Recorded data
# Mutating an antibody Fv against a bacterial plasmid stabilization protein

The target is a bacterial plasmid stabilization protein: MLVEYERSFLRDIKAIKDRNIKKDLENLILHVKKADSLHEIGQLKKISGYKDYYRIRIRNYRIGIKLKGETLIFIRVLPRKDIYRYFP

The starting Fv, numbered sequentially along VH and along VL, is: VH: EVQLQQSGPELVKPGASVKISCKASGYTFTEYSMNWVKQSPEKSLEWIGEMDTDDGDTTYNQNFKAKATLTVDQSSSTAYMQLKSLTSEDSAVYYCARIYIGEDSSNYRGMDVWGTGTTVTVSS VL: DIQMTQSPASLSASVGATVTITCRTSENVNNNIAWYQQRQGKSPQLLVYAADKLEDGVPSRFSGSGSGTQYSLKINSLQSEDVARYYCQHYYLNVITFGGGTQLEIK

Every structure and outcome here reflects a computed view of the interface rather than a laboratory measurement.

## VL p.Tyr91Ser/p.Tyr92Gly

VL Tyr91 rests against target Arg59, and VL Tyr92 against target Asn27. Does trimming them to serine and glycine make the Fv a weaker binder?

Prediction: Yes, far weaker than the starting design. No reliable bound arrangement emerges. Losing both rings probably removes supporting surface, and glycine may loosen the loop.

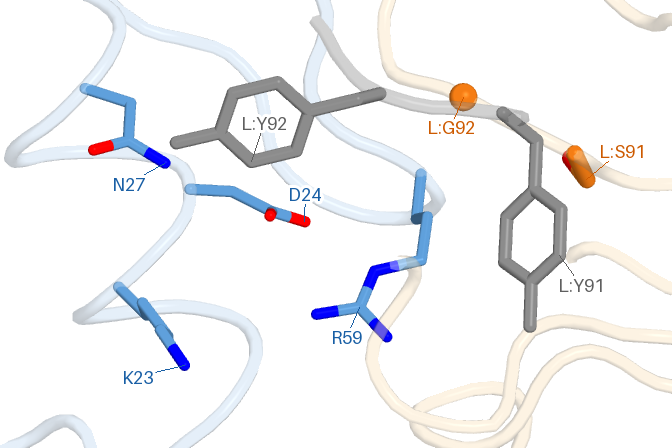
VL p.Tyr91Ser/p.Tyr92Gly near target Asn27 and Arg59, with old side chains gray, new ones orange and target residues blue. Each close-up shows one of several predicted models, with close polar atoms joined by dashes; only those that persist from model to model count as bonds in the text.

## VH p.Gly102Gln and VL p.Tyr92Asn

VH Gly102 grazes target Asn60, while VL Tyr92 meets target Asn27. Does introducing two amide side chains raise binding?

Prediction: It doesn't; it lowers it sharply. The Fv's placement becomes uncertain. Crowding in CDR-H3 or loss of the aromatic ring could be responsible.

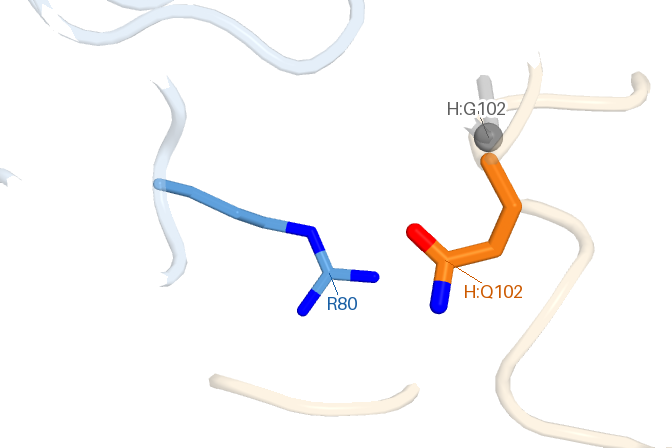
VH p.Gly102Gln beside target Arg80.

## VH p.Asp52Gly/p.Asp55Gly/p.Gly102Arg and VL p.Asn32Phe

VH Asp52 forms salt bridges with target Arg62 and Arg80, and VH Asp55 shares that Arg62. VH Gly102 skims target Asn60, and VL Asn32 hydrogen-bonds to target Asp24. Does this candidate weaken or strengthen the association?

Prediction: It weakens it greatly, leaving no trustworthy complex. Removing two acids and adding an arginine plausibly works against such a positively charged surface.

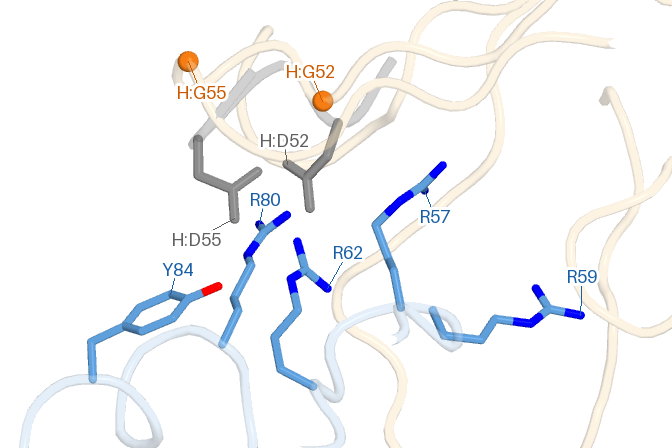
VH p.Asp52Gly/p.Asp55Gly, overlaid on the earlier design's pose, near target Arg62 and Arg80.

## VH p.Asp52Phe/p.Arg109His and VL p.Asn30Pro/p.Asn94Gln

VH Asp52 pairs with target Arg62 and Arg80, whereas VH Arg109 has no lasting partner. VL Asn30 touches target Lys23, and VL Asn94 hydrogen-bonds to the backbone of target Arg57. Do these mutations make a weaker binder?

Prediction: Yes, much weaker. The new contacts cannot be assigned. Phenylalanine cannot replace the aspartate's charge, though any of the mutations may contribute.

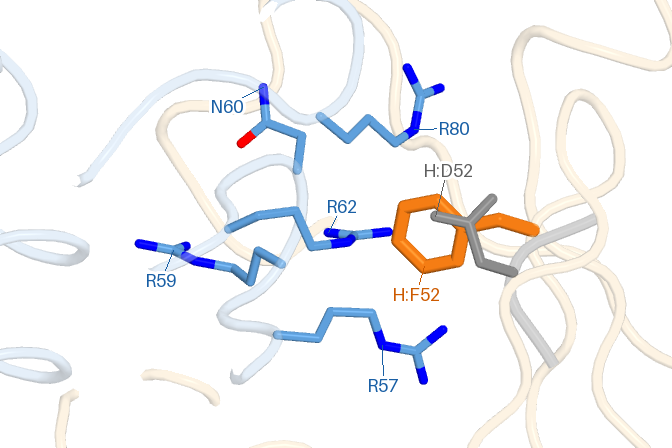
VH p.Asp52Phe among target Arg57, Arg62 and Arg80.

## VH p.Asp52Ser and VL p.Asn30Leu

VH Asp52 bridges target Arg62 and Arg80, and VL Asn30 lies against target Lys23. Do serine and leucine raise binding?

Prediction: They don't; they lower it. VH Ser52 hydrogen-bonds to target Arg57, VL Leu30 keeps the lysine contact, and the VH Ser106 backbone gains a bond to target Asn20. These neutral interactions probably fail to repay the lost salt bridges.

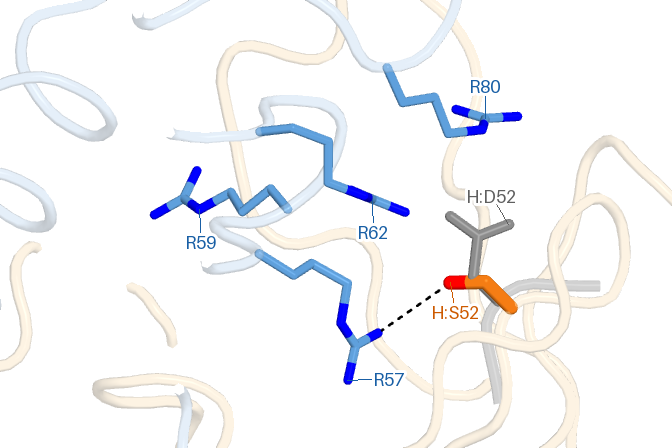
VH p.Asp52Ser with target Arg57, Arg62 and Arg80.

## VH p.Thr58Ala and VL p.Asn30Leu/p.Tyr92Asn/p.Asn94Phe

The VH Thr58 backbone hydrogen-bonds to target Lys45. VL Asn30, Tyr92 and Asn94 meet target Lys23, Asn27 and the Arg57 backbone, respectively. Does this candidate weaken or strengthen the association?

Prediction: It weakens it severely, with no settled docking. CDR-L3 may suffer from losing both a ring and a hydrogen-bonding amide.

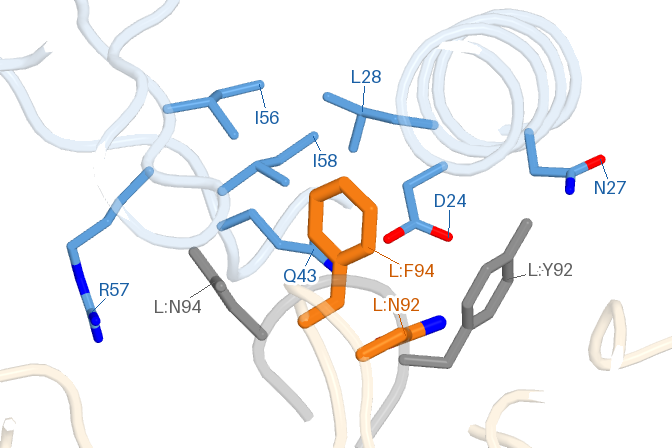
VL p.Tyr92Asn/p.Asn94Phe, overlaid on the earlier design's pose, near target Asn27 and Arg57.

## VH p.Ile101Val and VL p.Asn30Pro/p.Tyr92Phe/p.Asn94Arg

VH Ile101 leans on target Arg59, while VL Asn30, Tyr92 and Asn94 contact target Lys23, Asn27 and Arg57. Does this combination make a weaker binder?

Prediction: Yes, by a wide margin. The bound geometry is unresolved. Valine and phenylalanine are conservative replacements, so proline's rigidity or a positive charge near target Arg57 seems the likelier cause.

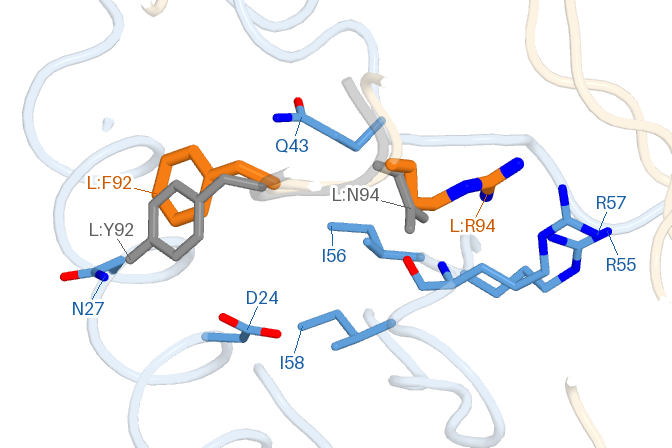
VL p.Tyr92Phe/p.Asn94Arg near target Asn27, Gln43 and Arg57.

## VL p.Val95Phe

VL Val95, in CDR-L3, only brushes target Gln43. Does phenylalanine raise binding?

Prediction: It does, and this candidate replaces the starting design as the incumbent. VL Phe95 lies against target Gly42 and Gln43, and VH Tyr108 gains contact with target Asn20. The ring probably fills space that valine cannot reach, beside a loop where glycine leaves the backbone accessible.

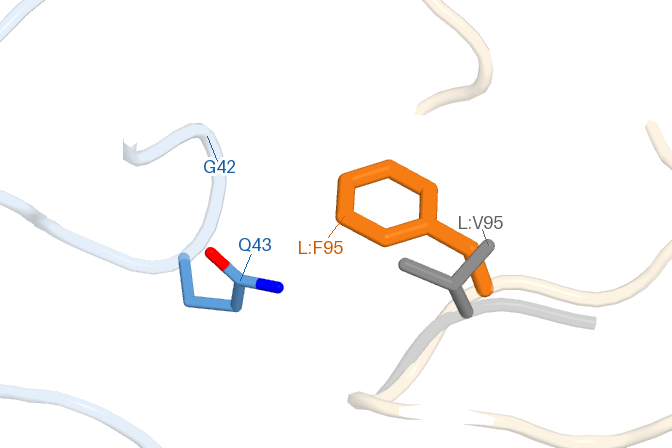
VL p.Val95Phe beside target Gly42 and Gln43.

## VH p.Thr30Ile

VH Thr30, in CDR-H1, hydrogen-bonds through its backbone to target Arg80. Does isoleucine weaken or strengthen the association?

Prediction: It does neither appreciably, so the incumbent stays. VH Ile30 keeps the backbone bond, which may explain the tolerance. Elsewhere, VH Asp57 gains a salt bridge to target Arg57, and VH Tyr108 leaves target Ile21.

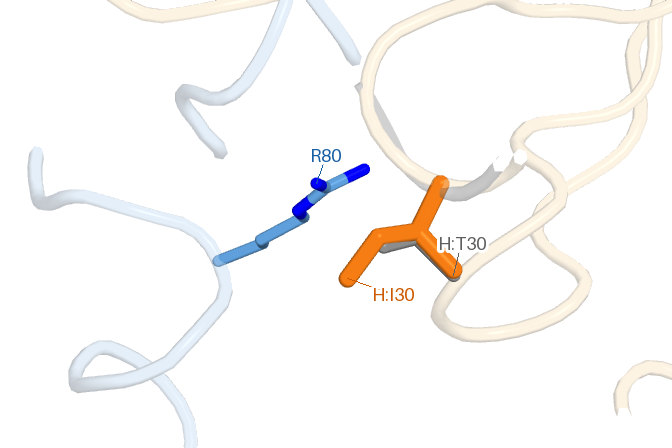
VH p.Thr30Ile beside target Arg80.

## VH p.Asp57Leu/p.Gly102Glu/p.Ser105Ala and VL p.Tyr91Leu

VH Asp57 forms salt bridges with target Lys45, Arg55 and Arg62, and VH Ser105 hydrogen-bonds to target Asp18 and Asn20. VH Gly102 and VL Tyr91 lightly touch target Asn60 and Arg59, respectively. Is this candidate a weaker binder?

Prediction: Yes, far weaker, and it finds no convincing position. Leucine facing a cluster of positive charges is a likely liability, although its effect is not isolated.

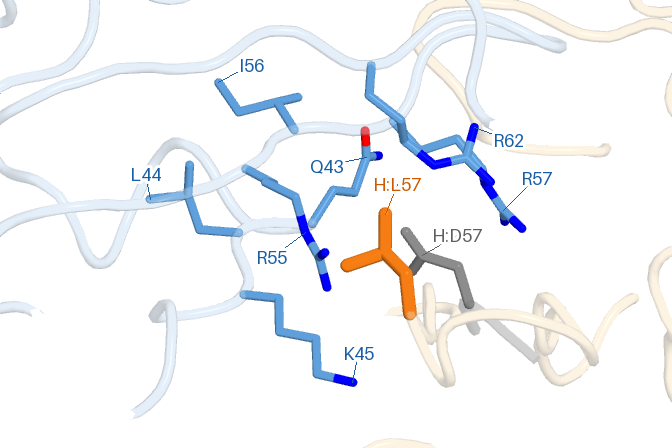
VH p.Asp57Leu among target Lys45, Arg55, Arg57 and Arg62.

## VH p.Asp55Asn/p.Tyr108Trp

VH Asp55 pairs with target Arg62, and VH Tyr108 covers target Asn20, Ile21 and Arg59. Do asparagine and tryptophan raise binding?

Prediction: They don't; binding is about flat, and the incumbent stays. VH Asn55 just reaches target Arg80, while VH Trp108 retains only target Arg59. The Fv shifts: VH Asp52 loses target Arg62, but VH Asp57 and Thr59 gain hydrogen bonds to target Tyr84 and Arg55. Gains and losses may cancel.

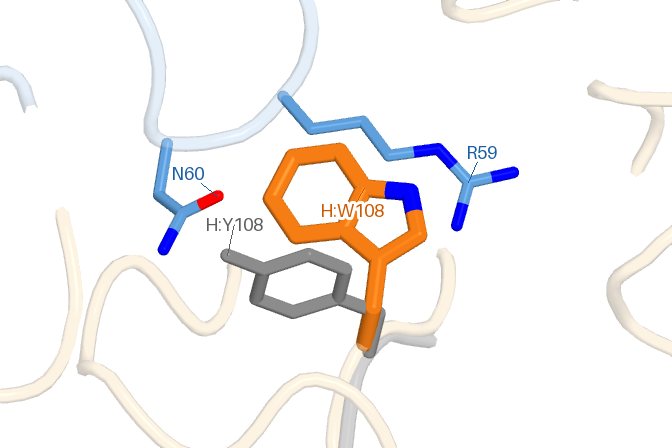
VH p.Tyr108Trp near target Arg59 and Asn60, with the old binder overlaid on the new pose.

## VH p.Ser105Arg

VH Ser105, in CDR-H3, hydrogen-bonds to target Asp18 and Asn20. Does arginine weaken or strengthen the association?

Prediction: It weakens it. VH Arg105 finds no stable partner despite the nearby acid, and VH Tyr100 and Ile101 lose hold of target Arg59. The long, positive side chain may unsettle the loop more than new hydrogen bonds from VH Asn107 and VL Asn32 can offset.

EXERCISE PROMPT: The data above must be given back verbatim, minus its images.

WRITTEN SOLUTION:
# Mutating an antibody Fv against a bacterial plasmid stabilization protein

The target is a bacterial plasmid stabilization protein: MLVEYERSFLRDIKAIKDRNIKKDLENLILHVKKADSLHEIGQLKKISGYKDYYRIRIRNYRIGIKLKGETLIFIRVLPRKDIYRYFP

The starting Fv, numbered sequentially along VH and along VL, is: VH: EVQLQQSGPELVKPGASVKISCKASGYTFTEYSMNWVKQSPEKSLEWIGEMDTDDGDTTYNQNFKAKATLTVDQSSSTAYMQLKSLTSEDSAVYYCARIYIGEDSSNYRGMDVWGTGTTVTVSS VL: DIQMTQSPASLSASVGATVTITCRTSENVNNNIAWYQQRQGKSPQLLVYAADKLEDGVPSRFSGSGSGTQYSLKINSLQSEDVARYYCQHYYLNVITFGGGTQLEIK

Every structure and outcome here reflects a computed view of the interface rather than a laboratory measurement.

## VL p.Tyr91Ser/p.Tyr92Gly

VL Tyr91 rests against target Arg59, and VL Tyr92 against target Asn27. Does trimming them to serine and glycine make the Fv a weaker binder?

Prediction: Yes, far weaker than the starting design. No reliable bound arrangement emerges. Losing both rings probably removes supporting surface, and glycine may loosen the loop.

VL p.Tyr91Ser/p.Tyr92Gly near target Asn27 and Arg59, with old side chains gray, new ones orange and target residues blue. Each close-up shows one of several predicted models, with close polar atoms joined by dashes; only those that persist from model to model count as bonds in the text.

## VH p.Gly102Gln and VL p.Tyr92Asn

VH Gly102 grazes target Asn60, while VL Tyr92 meets target Asn27. Does introducing two amide side chains raise binding?

Prediction: It doesn't; it lowers it sharply. The Fv's placement becomes uncertain. Crowding in CDR-H3 or loss of the aromatic ring could be responsible.

VH p.Gly102Gln beside target Arg80.

## VH p.Asp52Gly/p.Asp55Gly/p.Gly102Arg and VL p.Asn32Phe

VH Asp52 forms salt bridges with target Arg62 and Arg80, and VH Asp55 shares that Arg62. VH Gly102 skims target Asn60, and VL Asn32 hydrogen-bonds to target Asp24. Does this candidate weaken or strengthen the association?

Prediction: It weakens it greatly, leaving no trustworthy complex. Removing two acids and adding an arginine plausibly works against such a positively charged surface.

VH p.Asp52Gly/p.Asp55Gly, overlaid on the earlier design's pose, near target Arg62 and Arg80.

## VH p.Asp52Phe/p.Arg109His and VL p.Asn30Pro/p.Asn94Gln

VH Asp52 pairs with target Arg62 and Arg80, whereas VH Arg109 has no lasting partner. VL Asn30 touches target Lys23, and VL Asn94 hydrogen-bonds to the backbone of target Arg57. Do these mutations make a weaker binder?

Prediction: Yes, much weaker. The new contacts cannot be assigned. Phenylalanine cannot replace the aspartate's charge, though any of the mutations may contribute.

VH p.Asp52Phe among target Arg57, Arg62 and Arg80.

## VH p.Asp52Ser and VL p.Asn30Leu

VH Asp52 bridges target Arg62 and Arg80, and VL Asn30 lies against target Lys23. Do serine and leucine raise binding?

Prediction: They don't; they lower it. VH Ser52 hydrogen-bonds to target Arg57, VL Leu30 keeps the lysine contact, and the VH Ser106 backbone gains a bond to target Asn20. These neutral interactions probably fail to repay the lost salt bridges.

VH p.Asp52Ser with target Arg57, Arg62 and Arg80.

## VH p.Thr58Ala and VL p.Asn30Leu/p.Tyr92Asn/p.Asn94Phe

The VH Thr58 backbone hydrogen-bonds to target Lys45. VL Asn30, Tyr92 and Asn94 meet target Lys23, Asn27 and the Arg57 backbone, respectively. Does this candidate weaken or strengthen the association?

Prediction: It weakens it severely, with no settled docking. CDR-L3 may suffer from losing both a ring and a hydrogen-bonding amide.

VL p.Tyr92Asn/p.Asn94Phe, overlaid on the earlier design's pose, near target Asn27 and Arg57.

## VH p.Ile101Val and VL p.Asn30Pro/p.Tyr92Phe/p.Asn94Arg

VH Ile101 leans on target Arg59, while VL Asn30, Tyr92 and Asn94 contact target Lys23, Asn27 and Arg57. Does this combination make a weaker binder?

Prediction: Yes, by a wide margin. The bound geometry is unresolved. Valine and phenylalanine are conservative replacements, so proline's rigidity or a positive charge near target Arg57 seems the likelier cause.

VL p.Tyr92Phe/p.Asn94Arg near target Asn27, Gln43 and Arg57.

## VL p.Val95Phe

VL Val95, in CDR-L3, only brushes target Gln43. Does phenylalanine raise binding?

Prediction: It does, and this candidate replaces the starting design as the incumbent. VL Phe95 lies against target Gly42 and Gln43, and VH Tyr108 gains contact with target Asn20. The ring probably fills space that valine cannot reach, beside a loop where glycine leaves the backbone accessible.

VL p.Val95Phe beside target Gly42 and Gln43.

## VH p.Thr30Ile

VH Thr30, in CDR-H1, hydrogen-bonds through its backbone to target Arg80. Does isoleucine weaken or strengthen the association?

Prediction: It does neither appreciably, so the incumbent stays. VH Ile30 keeps the backbone bond, which may explain the tolerance. Elsewhere, VH Asp57 gains a salt bridge to target Arg57, and VH Tyr108 leaves target Ile21.

VH p.Thr30Ile beside target Arg80.

## VH p.Asp57Leu/p.Gly102Glu/p.Ser105Ala and VL p.Tyr91Leu

VH Asp57 forms salt bridges with target Lys45, Arg55 and Arg62, and VH Ser105 hydrogen-bonds to target Asp18 and Asn20. VH Gly102 and VL Tyr91 lightly touch target Asn60 and Arg59, respectively. Is this candidate a weaker binder?

Prediction: Yes, far weaker, and it finds no convincing position. Leucine facing a cluster of positive charges is a likely liability, although its effect is not isolated.

VH p.Asp57Leu among target Lys45, Arg55, Arg57 and Arg62.

## VH p.Asp55Asn/p.Tyr108Trp

VH Asp55 pairs with target Arg62, and VH Tyr108 covers target Asn20, Ile21 and Arg59. Do asparagine and tryptophan raise binding?

Prediction: They don't; binding is about flat, and the incumbent stays. VH Asn55 just reaches target Arg80, while VH Trp108 retains only target Arg59. The Fv shifts: VH Asp52 loses target Arg62, but VH Asp57 and Thr59 gain hydrogen bonds to target Tyr84 and Arg55. Gains and losses may cancel.

VH p.Tyr108Trp near target Arg59 and Asn60, with the old binder overlaid on the new pose.

## VH p.Ser105Arg

VH Ser105, in CDR-H3, hydrogen-bonds to target Asp18 and Asn20. Does arginine weaken or strengthen the association?

Prediction: It weakens it. VH Arg105 finds no stable partner despite the nearby acid, and VH Tyr100 and Ile101 lose hold of target Arg59. The long, positive side chain may unsettle the loop more than new hydrogen bonds from VH Asn107 and VL Asn32 can offset.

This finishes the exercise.